Softening Law Implementation

It is easy to add new softening laws, although not clear if that change would be much different then using the softening laws already available. As explained in Ref. ^[1], the addition of a softening only requires code to return:

      [math]\displaystyle{ f(\delta,s), \quad f'(\delta,s), \quad A(\delta,s), \quad{\rm and}\quad\max\bigl(-f'(\delta,s)\bigr) }[/math]

One internal calculation is to evolve damage. That calculation can be done from the above softening law properties by solving the discrete differential equation^[1]

      [math]\displaystyle{ d\varepsilon = d\delta + \varepsilon_0 \bigl(f(\delta+d\delta,s) - f(\delta,s)\bigr) }[/math]

where [math]\displaystyle{ d\delta }[/math] is a maximum cracking strain increment associated with strain increment [math]\displaystyle{ d\varepsilon }[/math] during damage evolution. The task is to solve for [math]\displaystyle{ d\delta }[/math], which represents the evolution of damage in the current time step. The generic softening law code solves this equation using Newton's method with bracketing. The initial brackets are:

      [math]\displaystyle{ d\varepsilon \le d\delta \le d\varepsilon + \varepsilon_0f(\delta,s) }[/math]

The lower limit is found because the second term is less than or equal to zero for monotonic softening. The upper limit is if failure occurs such that [math]\displaystyle{ f(\delta+d\delta,s)=0 }[/math]. If [math]\displaystyle{ d\delta_n }[/math] is the Newton's method sequence approaching the solution, the next increment by Newton's method is derived to be:

      [math]\displaystyle{ d\delta_{n+1} = d\delta - {{d\delta-d\varepsilon\over \varepsilon_0f(\delta,s)} + {f(\delta+d\delta,s)\over f(\delta,s)}-1\over {1\over \varepsilon_0f(\delta,s)} + {f'(\delta+d\delta,s)\over f(\delta,s)}} }[/math]

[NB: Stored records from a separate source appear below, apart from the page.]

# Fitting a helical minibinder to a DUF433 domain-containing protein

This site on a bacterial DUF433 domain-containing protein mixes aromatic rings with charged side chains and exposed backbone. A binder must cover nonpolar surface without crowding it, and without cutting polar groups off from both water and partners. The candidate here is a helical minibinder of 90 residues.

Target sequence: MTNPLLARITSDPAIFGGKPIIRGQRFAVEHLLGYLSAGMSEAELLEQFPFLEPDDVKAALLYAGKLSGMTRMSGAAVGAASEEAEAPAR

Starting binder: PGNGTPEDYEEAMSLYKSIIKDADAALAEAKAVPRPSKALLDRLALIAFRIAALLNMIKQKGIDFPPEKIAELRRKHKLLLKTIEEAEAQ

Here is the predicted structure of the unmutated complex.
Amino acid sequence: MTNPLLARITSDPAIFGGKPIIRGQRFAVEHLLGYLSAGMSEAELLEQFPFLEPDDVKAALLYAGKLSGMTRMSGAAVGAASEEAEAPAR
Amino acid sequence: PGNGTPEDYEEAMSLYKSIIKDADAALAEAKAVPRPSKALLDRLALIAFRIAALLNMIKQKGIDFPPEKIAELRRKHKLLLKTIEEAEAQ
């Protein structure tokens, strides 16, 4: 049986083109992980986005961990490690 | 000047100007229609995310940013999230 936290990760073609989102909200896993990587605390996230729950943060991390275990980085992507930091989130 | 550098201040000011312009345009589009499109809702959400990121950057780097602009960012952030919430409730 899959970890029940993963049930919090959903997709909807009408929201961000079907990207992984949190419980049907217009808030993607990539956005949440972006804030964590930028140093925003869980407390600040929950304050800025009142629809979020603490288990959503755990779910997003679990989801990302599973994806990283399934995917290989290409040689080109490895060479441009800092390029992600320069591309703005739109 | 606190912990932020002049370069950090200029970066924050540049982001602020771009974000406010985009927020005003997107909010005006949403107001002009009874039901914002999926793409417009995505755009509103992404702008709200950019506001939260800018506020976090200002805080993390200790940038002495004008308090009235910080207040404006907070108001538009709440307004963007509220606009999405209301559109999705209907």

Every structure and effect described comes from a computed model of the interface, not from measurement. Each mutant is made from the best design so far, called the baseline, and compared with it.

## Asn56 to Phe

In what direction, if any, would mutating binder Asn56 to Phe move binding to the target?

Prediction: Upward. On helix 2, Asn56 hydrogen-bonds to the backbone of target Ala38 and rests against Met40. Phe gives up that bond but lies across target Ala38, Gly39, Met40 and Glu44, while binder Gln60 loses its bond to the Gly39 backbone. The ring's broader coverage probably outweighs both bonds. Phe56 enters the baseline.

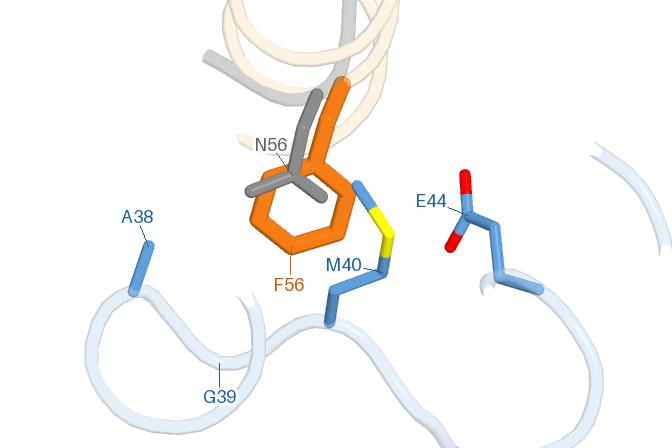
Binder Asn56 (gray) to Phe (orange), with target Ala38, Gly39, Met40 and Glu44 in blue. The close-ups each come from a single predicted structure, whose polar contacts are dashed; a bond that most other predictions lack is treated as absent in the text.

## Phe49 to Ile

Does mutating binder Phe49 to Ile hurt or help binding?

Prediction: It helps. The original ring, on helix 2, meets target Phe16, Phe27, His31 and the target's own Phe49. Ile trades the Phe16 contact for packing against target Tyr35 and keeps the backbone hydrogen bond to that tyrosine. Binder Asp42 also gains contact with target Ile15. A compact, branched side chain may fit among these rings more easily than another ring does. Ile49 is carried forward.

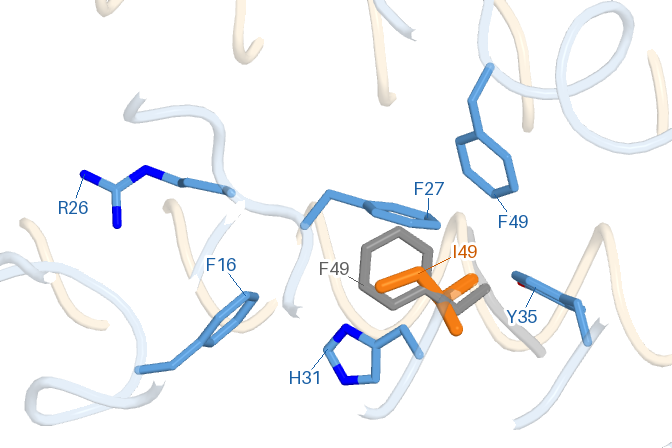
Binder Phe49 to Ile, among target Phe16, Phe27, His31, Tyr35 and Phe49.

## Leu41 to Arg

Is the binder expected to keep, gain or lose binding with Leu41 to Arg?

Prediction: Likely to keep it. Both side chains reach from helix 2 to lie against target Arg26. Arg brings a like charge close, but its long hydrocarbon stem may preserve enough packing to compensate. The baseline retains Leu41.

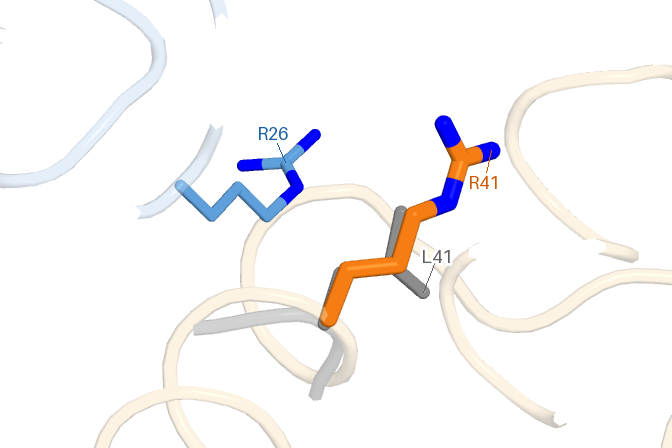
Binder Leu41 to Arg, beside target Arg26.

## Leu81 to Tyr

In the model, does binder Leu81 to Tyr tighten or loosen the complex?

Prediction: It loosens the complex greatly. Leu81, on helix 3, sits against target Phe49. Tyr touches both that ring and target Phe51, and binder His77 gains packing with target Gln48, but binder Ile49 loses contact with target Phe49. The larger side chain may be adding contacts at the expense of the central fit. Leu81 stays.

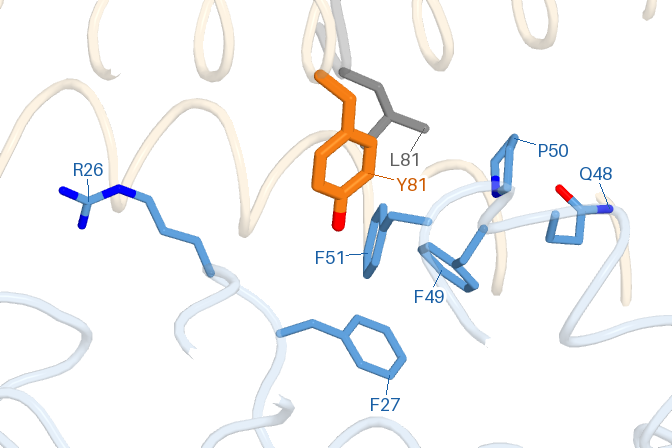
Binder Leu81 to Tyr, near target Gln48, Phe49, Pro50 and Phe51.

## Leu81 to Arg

When the next increment is outside the current brackets, a custom bracketing calculation is used to make the solution always stable. Although generic code can solve this differential equation for any softening law with provided properties listed above, some softening laws may have more efficient solutions. For example Linear Softening can exactly solve the differential equation without needing Newton's method and Exponential Softening can express the solution in terms of branch zero of the Lambert W function for real arguments (although evaluation of that function needs a numerical method). Any new softening laws can override generic functions for Newton's method if they have a more efficient approach.